Enfin, AVADAR, mis en œuvre dans plusieurs pays africains, permet une surveillance en temps réel de la poliomyélite, en mobilisant les communautés locales à l’aide d’outils numériques.
Exploiter pleinement le potentiel des données de santé : les recommandations

Tirer pleinement parti des données de santé suppose de s’appuyer sur une base solide, fondée sur l’interopérabilité des systèmes, le renforcement des infrastructures, le développement des compétences et la promotion d’une culture de la donnée auprès de tous les acteurs.
Dans ce contexte, la souveraineté numérique en santé constitue, un enjeu clé : elle permet de structurer durablement les écosystèmes de soins, de soutenir la décision publique et de garantir un usage éthique, sécurisé et pertinent des données de santé.

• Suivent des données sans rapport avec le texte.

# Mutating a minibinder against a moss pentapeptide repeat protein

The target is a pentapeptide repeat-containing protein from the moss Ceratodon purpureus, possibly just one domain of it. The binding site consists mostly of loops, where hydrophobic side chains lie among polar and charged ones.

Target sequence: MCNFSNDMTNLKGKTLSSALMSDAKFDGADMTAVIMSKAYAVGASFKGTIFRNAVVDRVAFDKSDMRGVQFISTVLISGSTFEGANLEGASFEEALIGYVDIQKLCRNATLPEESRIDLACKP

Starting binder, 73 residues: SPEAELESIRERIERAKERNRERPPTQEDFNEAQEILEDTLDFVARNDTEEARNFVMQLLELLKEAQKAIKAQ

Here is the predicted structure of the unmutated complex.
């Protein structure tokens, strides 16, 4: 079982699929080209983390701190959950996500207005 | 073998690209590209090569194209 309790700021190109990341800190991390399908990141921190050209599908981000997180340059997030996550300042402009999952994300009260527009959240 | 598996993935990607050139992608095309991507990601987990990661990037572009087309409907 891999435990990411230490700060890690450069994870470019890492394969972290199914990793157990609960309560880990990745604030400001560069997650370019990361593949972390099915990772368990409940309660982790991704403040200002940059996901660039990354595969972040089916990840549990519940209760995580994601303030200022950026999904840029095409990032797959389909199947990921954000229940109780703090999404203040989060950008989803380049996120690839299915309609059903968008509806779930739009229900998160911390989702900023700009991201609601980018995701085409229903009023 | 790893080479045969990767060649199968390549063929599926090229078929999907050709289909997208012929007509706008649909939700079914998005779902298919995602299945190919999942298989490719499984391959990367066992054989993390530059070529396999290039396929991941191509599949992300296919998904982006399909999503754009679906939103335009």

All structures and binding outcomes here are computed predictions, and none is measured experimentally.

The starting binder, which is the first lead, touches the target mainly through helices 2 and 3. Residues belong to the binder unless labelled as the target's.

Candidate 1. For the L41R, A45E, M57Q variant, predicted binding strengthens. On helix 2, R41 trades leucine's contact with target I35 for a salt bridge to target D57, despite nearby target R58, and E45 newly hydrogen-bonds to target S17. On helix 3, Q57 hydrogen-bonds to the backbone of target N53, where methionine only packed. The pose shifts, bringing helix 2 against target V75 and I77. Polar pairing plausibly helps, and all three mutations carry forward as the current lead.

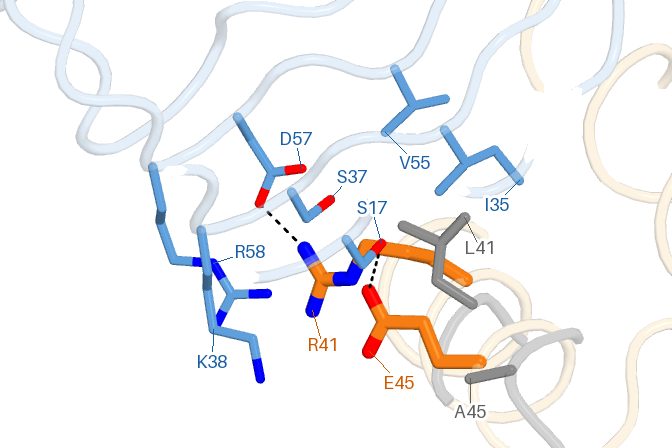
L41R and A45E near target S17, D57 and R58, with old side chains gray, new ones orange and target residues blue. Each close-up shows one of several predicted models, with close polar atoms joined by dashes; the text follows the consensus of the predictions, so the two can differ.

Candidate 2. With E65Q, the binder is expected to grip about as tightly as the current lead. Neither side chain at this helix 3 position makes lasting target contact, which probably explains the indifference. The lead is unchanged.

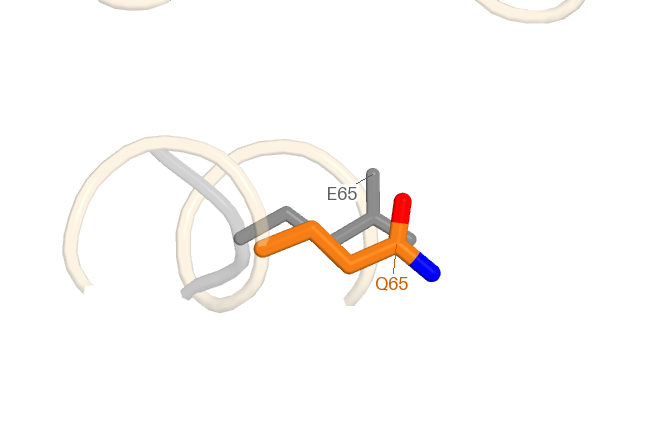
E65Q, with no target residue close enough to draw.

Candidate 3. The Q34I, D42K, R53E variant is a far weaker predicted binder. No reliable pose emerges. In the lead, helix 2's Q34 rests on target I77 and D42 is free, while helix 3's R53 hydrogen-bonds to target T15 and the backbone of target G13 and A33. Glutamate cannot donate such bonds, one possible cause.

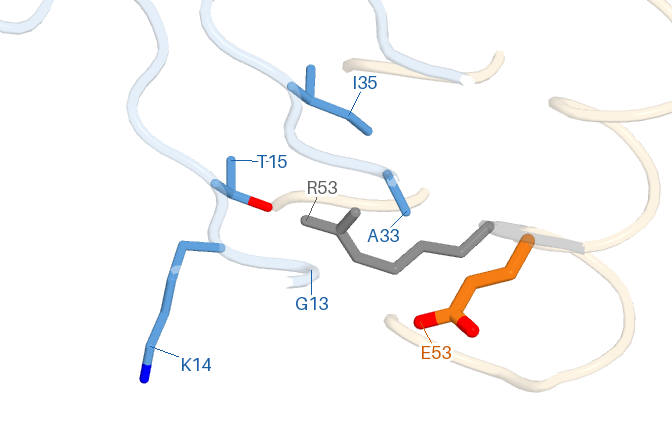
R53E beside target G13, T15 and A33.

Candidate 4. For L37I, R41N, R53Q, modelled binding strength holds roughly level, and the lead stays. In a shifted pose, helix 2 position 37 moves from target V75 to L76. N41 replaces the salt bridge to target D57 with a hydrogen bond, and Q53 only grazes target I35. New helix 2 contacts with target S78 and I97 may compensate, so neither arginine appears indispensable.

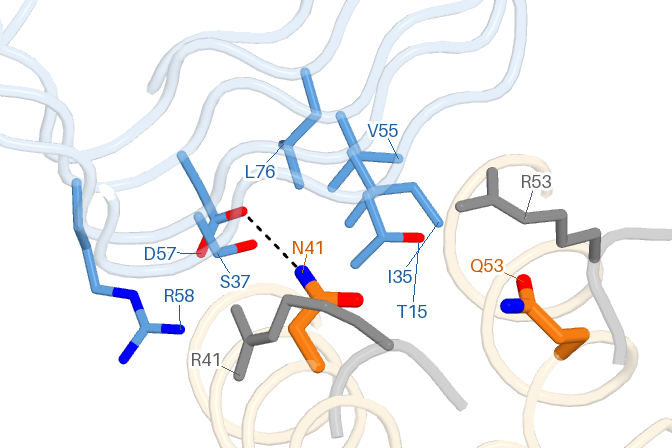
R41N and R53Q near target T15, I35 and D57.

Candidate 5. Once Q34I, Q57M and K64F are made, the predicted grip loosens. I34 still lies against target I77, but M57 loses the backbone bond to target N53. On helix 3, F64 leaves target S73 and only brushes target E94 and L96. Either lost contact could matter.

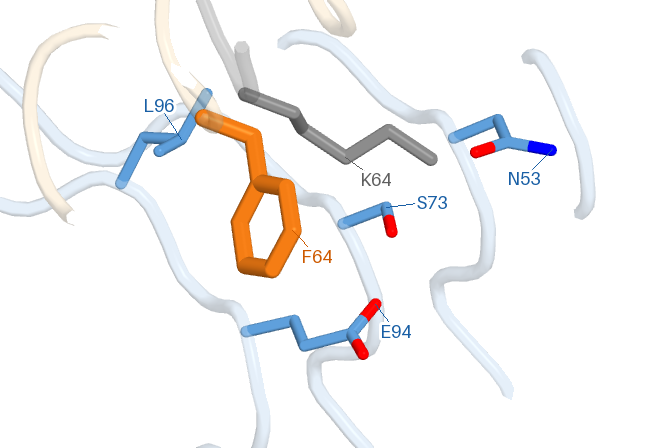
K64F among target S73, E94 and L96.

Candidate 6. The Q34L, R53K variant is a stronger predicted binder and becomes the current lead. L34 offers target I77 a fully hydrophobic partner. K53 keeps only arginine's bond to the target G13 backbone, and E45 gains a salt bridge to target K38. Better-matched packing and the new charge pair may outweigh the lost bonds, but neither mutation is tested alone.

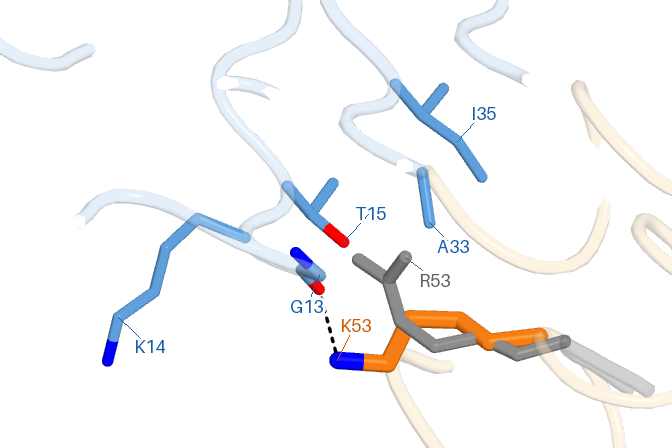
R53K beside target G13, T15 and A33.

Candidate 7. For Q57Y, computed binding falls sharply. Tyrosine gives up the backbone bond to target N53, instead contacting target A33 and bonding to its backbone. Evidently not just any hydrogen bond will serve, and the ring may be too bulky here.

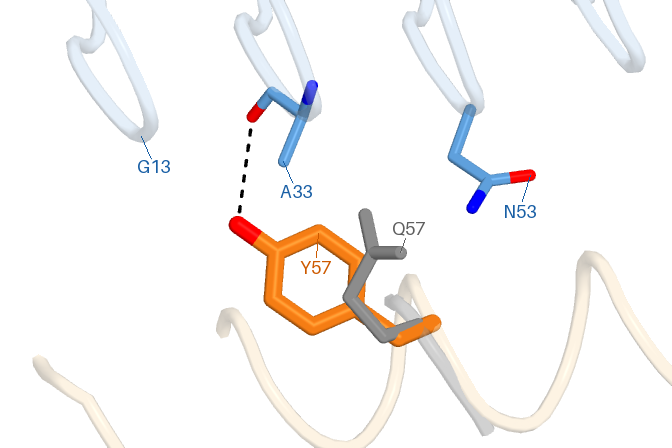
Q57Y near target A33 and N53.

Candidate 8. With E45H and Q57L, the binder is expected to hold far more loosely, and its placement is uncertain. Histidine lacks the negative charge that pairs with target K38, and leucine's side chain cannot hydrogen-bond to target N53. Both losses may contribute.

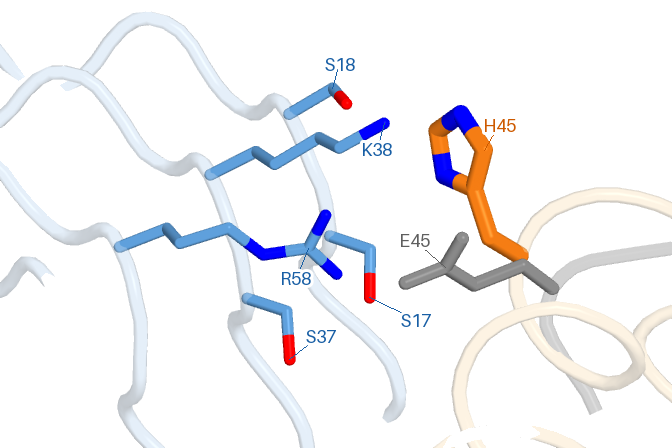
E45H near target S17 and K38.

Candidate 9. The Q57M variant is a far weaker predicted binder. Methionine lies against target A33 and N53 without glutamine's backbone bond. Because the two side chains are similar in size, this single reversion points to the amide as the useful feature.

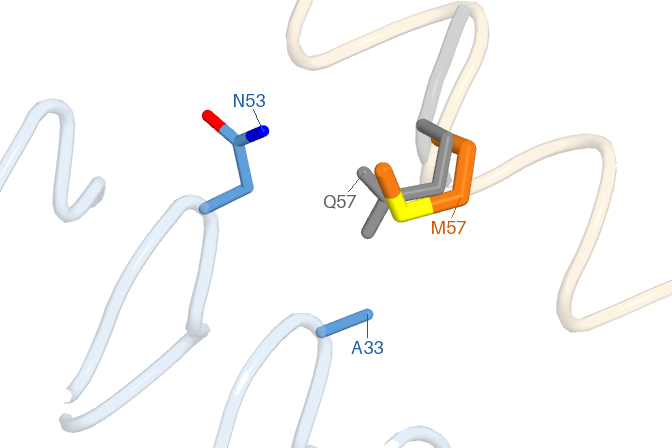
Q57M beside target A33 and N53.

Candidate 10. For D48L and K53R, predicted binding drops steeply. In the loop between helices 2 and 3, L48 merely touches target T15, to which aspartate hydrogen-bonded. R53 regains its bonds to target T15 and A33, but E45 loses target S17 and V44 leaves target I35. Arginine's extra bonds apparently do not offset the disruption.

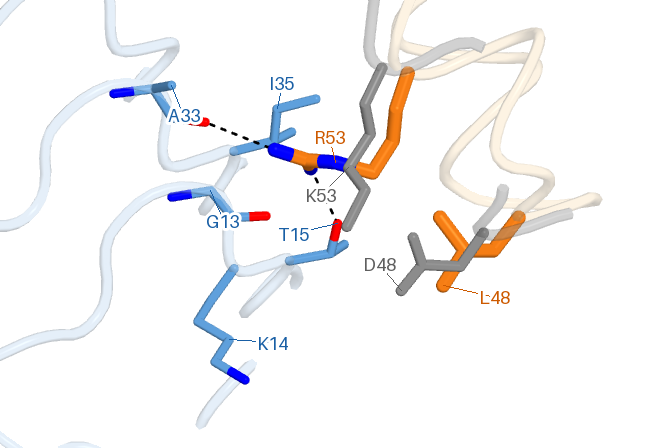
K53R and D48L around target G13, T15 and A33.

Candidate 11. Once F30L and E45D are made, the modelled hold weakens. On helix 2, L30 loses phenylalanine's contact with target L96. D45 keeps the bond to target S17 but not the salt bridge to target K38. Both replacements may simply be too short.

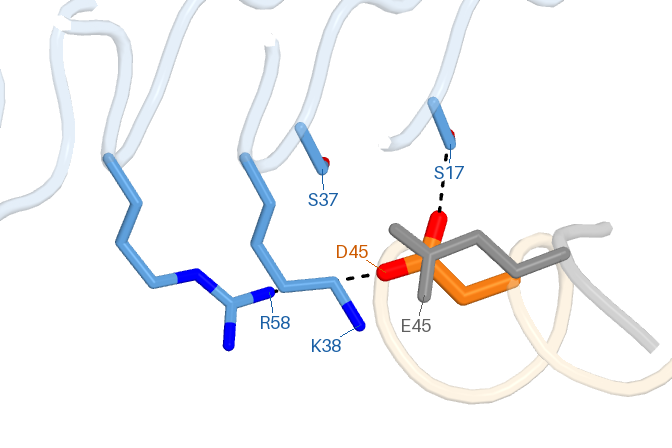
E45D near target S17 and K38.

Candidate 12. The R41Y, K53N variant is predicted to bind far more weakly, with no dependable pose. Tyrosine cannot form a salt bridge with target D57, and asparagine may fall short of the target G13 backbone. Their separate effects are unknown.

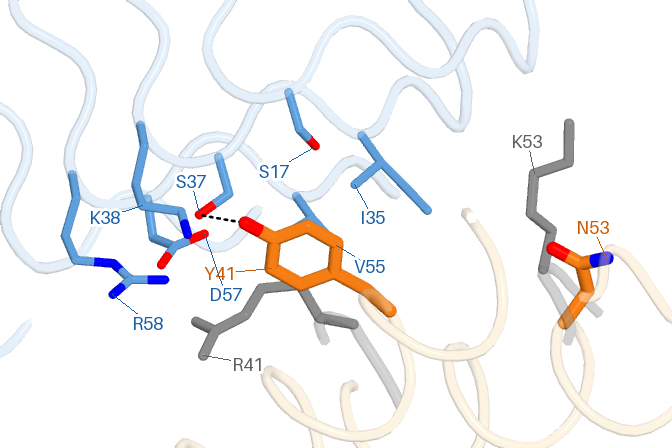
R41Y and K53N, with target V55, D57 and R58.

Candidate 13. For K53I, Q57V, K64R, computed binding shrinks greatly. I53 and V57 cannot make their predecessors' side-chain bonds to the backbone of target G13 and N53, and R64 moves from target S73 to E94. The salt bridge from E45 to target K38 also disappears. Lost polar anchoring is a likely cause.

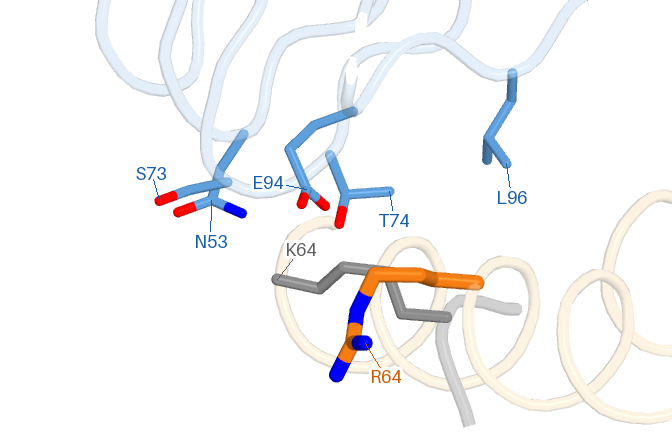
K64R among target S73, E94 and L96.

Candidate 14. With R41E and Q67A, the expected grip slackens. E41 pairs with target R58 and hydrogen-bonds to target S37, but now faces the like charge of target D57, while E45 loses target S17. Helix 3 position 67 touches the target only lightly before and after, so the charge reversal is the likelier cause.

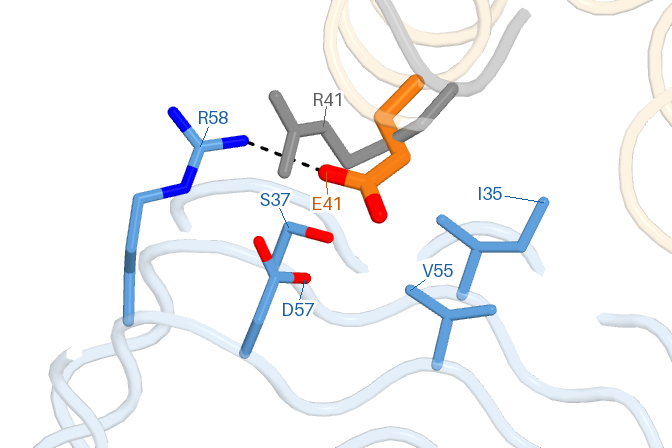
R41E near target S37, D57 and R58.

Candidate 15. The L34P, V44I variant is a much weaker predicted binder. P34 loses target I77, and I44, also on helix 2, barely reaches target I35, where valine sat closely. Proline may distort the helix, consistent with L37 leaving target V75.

Dans cette perspective globale, plusieurs leviers doivent être activés :
- Définir des cadres politiques et réglementaires clairs ;
- Élaborer des stratégies nationales de santé numérique cohérentes ;
- Renforcer les infrastructures des établissements de santé ;
- Garantir la sécurité et la confidentialité des données ;
- Encourager les partenariats public-privé ;
- Mettre en place des modèles de financement durables ;
- Investir dans la formation et la montée en compétences des professionnels de santé.
A propos de l’auteure de l’article : Sofia El Mrabet est avocate spécialisée en Tech et Fintech. Elle accompagne depuis plus de 10 ans les entreprises européennes et africaines sur les enjeux stratégiques liés à ces sujets.